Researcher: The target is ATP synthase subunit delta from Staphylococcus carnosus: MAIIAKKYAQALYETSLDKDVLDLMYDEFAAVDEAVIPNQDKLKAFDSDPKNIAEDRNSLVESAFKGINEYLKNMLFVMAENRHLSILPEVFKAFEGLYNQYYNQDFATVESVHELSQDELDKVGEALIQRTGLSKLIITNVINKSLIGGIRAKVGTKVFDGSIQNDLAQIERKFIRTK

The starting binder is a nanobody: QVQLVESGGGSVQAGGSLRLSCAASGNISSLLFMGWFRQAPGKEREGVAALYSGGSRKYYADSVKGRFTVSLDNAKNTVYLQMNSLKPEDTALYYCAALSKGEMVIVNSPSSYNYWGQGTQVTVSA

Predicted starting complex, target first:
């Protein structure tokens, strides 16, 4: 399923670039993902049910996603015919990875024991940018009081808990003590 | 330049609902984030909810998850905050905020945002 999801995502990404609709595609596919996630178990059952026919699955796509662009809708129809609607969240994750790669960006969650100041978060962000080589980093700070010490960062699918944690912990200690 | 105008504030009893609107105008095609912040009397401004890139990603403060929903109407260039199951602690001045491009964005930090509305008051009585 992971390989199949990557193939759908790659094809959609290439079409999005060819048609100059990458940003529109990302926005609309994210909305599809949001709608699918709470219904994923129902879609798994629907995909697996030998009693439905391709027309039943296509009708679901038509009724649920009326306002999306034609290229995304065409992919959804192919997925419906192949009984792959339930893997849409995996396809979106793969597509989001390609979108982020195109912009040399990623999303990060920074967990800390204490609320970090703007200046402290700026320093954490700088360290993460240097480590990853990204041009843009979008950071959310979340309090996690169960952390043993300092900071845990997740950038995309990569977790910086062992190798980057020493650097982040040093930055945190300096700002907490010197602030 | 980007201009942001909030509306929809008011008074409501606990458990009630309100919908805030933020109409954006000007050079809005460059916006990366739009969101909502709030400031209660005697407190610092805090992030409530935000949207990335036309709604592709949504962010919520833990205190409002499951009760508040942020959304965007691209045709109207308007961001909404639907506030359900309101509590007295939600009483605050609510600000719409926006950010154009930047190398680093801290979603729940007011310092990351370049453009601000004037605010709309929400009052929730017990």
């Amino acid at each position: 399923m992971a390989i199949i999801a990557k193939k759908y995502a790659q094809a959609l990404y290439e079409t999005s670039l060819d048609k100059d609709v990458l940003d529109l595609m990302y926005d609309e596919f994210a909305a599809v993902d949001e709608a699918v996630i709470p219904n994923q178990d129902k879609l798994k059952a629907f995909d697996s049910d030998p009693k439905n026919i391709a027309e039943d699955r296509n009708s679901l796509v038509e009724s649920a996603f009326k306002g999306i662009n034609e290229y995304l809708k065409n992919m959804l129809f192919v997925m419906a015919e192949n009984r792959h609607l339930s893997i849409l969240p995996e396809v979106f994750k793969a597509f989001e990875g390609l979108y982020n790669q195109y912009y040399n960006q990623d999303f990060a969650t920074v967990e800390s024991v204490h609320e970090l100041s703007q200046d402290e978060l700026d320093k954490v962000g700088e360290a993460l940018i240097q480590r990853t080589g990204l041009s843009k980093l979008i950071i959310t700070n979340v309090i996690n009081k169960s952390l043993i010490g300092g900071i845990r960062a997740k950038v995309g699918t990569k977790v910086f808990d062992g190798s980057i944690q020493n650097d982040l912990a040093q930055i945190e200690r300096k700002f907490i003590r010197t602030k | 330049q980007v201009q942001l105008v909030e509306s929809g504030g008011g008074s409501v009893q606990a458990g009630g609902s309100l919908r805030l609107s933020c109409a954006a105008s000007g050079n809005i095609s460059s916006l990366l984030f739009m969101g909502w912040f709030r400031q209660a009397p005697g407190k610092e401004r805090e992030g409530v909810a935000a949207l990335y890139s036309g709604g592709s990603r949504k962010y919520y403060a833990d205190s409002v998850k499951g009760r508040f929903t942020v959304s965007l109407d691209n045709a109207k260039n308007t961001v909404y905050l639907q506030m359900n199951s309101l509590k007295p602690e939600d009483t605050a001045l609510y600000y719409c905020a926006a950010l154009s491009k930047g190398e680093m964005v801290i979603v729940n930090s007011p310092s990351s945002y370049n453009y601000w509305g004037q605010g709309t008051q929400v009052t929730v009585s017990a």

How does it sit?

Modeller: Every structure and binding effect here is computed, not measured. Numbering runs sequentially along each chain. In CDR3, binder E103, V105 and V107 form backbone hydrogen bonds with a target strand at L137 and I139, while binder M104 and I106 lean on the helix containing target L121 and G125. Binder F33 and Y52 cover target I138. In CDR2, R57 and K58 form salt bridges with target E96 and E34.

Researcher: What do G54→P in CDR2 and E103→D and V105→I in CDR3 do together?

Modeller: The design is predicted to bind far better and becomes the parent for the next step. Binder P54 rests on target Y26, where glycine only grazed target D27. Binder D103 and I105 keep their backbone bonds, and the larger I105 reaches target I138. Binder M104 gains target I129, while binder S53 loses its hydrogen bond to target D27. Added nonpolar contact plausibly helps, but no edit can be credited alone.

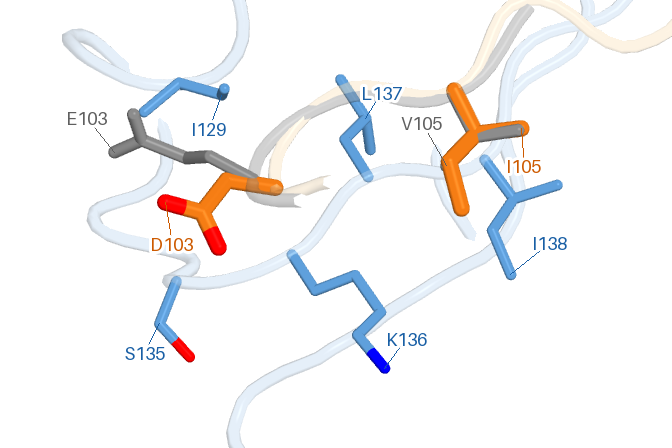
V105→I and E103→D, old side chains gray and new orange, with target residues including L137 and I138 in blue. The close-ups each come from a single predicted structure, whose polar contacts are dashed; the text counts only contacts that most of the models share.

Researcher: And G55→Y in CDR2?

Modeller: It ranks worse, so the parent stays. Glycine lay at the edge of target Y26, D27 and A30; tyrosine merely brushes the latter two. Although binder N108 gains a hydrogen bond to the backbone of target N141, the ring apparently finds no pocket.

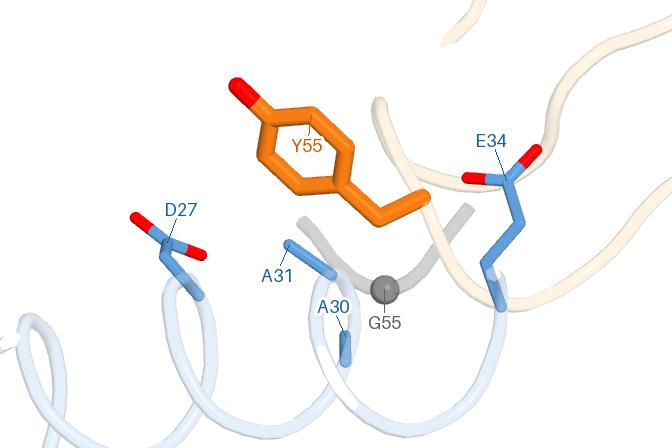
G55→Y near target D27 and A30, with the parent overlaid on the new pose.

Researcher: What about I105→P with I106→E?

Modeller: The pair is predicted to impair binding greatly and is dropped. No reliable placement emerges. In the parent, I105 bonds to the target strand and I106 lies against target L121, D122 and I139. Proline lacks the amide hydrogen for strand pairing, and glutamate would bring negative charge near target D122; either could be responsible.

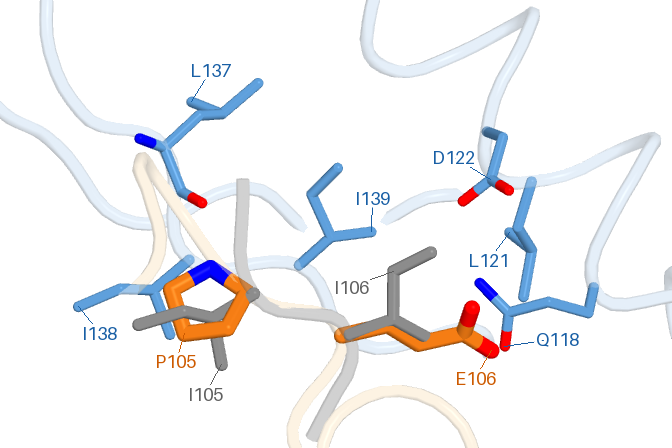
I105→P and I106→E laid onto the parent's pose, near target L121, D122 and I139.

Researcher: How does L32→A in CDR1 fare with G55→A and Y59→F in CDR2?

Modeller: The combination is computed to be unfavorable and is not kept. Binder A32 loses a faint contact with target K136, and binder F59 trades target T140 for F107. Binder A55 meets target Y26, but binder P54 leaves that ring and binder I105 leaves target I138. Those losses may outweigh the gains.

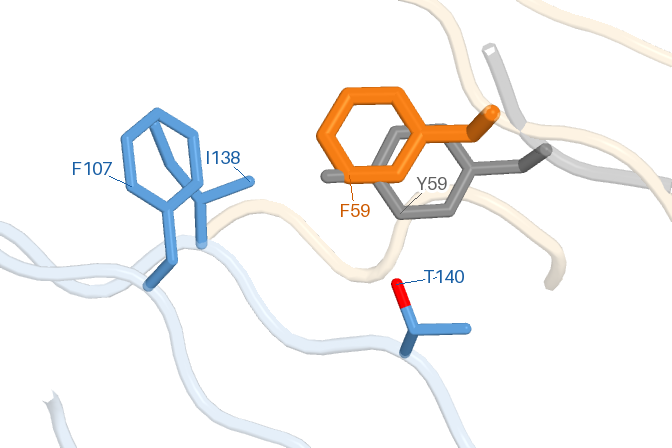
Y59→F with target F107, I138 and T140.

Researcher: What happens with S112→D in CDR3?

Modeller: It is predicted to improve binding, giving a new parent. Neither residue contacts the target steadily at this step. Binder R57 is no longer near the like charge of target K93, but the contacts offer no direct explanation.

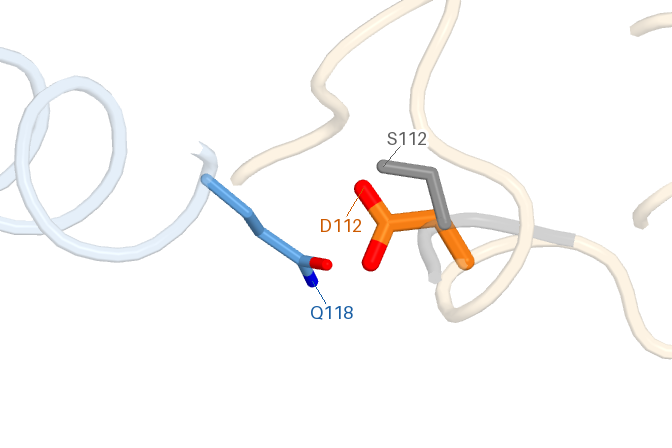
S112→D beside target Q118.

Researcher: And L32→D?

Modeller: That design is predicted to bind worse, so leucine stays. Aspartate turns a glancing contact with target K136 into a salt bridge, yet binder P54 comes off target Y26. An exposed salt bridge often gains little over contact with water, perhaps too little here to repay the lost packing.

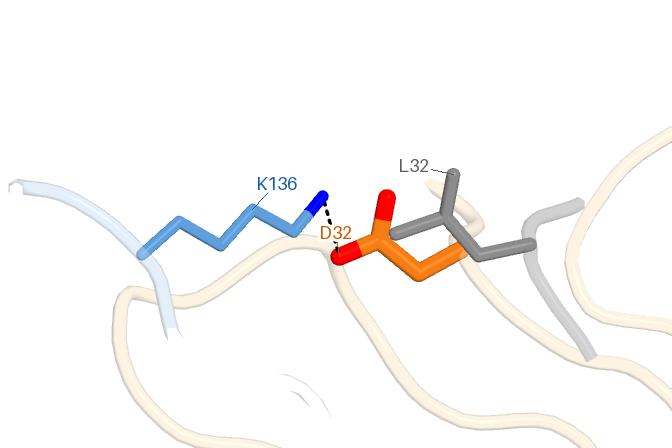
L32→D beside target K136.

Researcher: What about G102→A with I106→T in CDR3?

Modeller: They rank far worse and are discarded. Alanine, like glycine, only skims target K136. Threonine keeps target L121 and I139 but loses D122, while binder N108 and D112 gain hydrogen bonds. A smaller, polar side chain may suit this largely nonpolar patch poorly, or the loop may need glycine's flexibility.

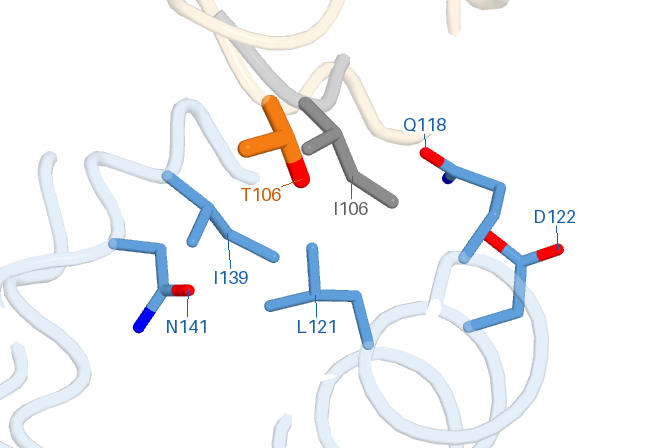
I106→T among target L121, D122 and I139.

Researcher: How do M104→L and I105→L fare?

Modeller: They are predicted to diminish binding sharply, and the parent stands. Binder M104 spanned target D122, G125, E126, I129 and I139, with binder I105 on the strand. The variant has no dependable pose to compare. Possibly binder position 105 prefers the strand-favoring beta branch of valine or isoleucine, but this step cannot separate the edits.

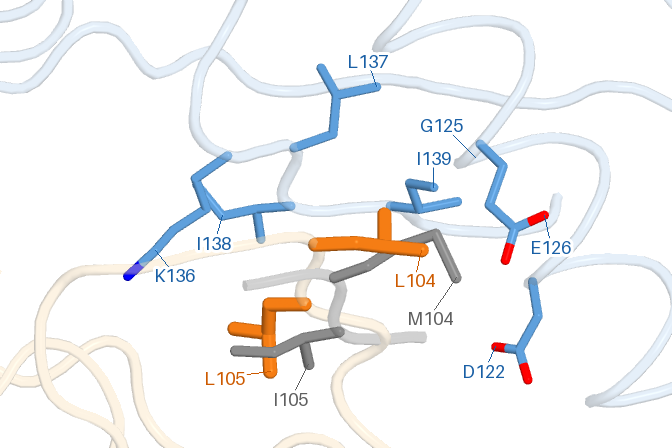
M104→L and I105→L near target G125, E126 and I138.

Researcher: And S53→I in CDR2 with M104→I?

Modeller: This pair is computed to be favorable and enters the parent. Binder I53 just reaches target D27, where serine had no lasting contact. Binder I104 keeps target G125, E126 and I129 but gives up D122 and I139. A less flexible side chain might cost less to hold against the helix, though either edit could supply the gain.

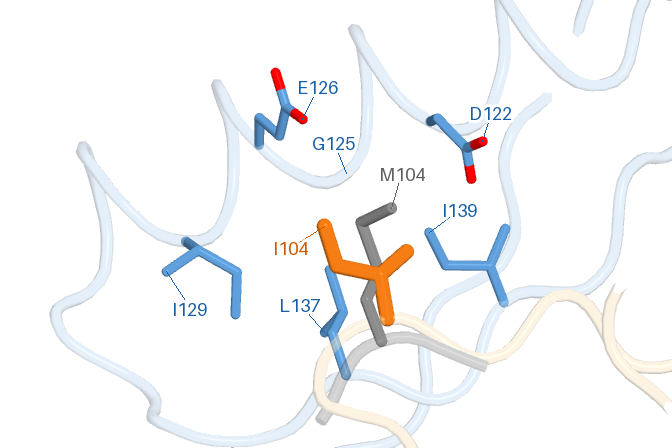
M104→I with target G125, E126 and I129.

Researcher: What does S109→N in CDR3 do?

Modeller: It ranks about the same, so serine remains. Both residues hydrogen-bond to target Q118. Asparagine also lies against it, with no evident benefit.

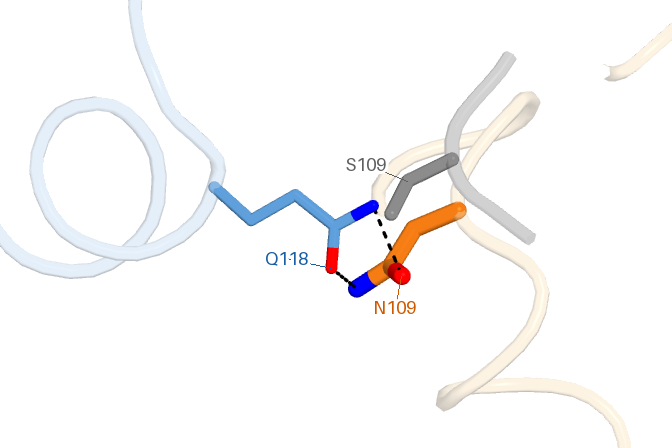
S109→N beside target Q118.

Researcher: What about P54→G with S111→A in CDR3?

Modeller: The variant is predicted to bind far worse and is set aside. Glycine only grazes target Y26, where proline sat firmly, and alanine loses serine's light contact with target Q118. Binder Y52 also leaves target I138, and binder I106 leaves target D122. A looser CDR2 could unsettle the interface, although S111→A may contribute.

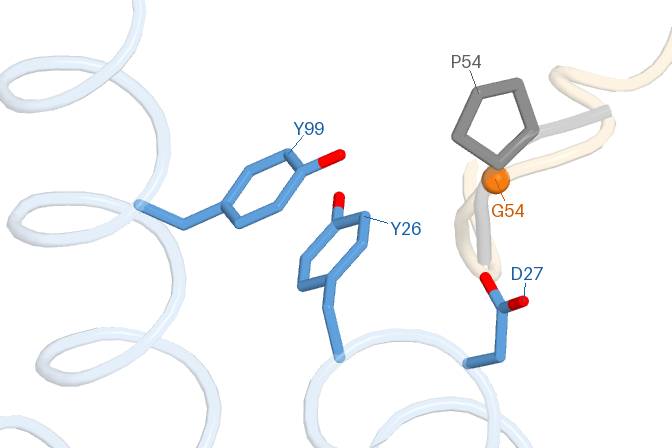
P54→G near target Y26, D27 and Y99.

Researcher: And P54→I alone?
----
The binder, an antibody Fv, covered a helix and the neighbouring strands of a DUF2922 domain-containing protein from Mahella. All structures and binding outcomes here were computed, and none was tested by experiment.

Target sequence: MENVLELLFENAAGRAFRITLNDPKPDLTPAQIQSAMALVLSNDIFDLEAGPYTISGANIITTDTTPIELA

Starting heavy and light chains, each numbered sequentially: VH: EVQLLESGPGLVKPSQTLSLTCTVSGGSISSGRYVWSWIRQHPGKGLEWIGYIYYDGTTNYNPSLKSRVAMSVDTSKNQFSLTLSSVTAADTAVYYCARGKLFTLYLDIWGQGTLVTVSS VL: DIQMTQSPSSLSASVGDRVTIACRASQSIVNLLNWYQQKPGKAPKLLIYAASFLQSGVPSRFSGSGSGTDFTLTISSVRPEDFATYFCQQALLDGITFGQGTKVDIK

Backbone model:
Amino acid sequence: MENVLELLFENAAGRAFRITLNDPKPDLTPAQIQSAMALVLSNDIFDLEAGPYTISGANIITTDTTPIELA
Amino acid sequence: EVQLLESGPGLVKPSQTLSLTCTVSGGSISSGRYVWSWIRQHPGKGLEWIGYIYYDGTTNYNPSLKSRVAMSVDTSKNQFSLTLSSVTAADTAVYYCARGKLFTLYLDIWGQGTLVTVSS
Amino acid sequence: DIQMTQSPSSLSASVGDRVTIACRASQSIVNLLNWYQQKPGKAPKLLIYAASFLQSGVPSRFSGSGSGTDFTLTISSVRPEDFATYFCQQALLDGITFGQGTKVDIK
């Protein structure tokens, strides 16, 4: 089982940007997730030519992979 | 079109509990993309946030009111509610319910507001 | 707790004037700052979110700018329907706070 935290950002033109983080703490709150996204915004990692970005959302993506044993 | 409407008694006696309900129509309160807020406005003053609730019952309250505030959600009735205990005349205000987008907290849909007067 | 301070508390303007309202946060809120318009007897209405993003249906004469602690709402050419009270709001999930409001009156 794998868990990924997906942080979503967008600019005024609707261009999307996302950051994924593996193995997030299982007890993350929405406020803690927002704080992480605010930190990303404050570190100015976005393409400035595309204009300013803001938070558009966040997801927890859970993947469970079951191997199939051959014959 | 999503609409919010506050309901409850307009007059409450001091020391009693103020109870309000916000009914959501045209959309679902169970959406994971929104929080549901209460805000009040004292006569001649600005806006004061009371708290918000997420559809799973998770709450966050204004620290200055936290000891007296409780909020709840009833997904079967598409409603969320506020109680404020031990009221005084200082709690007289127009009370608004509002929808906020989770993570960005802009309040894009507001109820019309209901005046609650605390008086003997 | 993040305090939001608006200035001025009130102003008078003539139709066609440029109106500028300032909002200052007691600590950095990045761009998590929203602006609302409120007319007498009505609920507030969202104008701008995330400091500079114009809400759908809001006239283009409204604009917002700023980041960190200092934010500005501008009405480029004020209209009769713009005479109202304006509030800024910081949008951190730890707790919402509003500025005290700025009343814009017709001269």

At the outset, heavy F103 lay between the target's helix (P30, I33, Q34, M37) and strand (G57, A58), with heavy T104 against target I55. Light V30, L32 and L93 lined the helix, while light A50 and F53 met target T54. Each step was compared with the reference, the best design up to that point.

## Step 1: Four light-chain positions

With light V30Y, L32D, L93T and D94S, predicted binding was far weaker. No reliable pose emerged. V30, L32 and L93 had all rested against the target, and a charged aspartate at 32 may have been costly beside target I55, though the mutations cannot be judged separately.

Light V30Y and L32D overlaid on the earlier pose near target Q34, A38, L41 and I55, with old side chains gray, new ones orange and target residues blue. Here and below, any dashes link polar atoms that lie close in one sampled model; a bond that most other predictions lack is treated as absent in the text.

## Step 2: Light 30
----
Only the lines above starting with the line with "Modeller: That design" and going on through the line with "Researcher: What about G102→A" belong in the answer; repeat them exactly, minus any picture.

Modeller: That design is predicted to bind worse, so leucine stays. Aspartate turns a glancing contact with target K136 into a salt bridge, yet binder P54 comes off target Y26. An exposed salt bridge often gains little over contact with water, perhaps too little here to repay the lost packing.

L32→D beside target K136.

Researcher: What about G102→A with I106→T in CDR3?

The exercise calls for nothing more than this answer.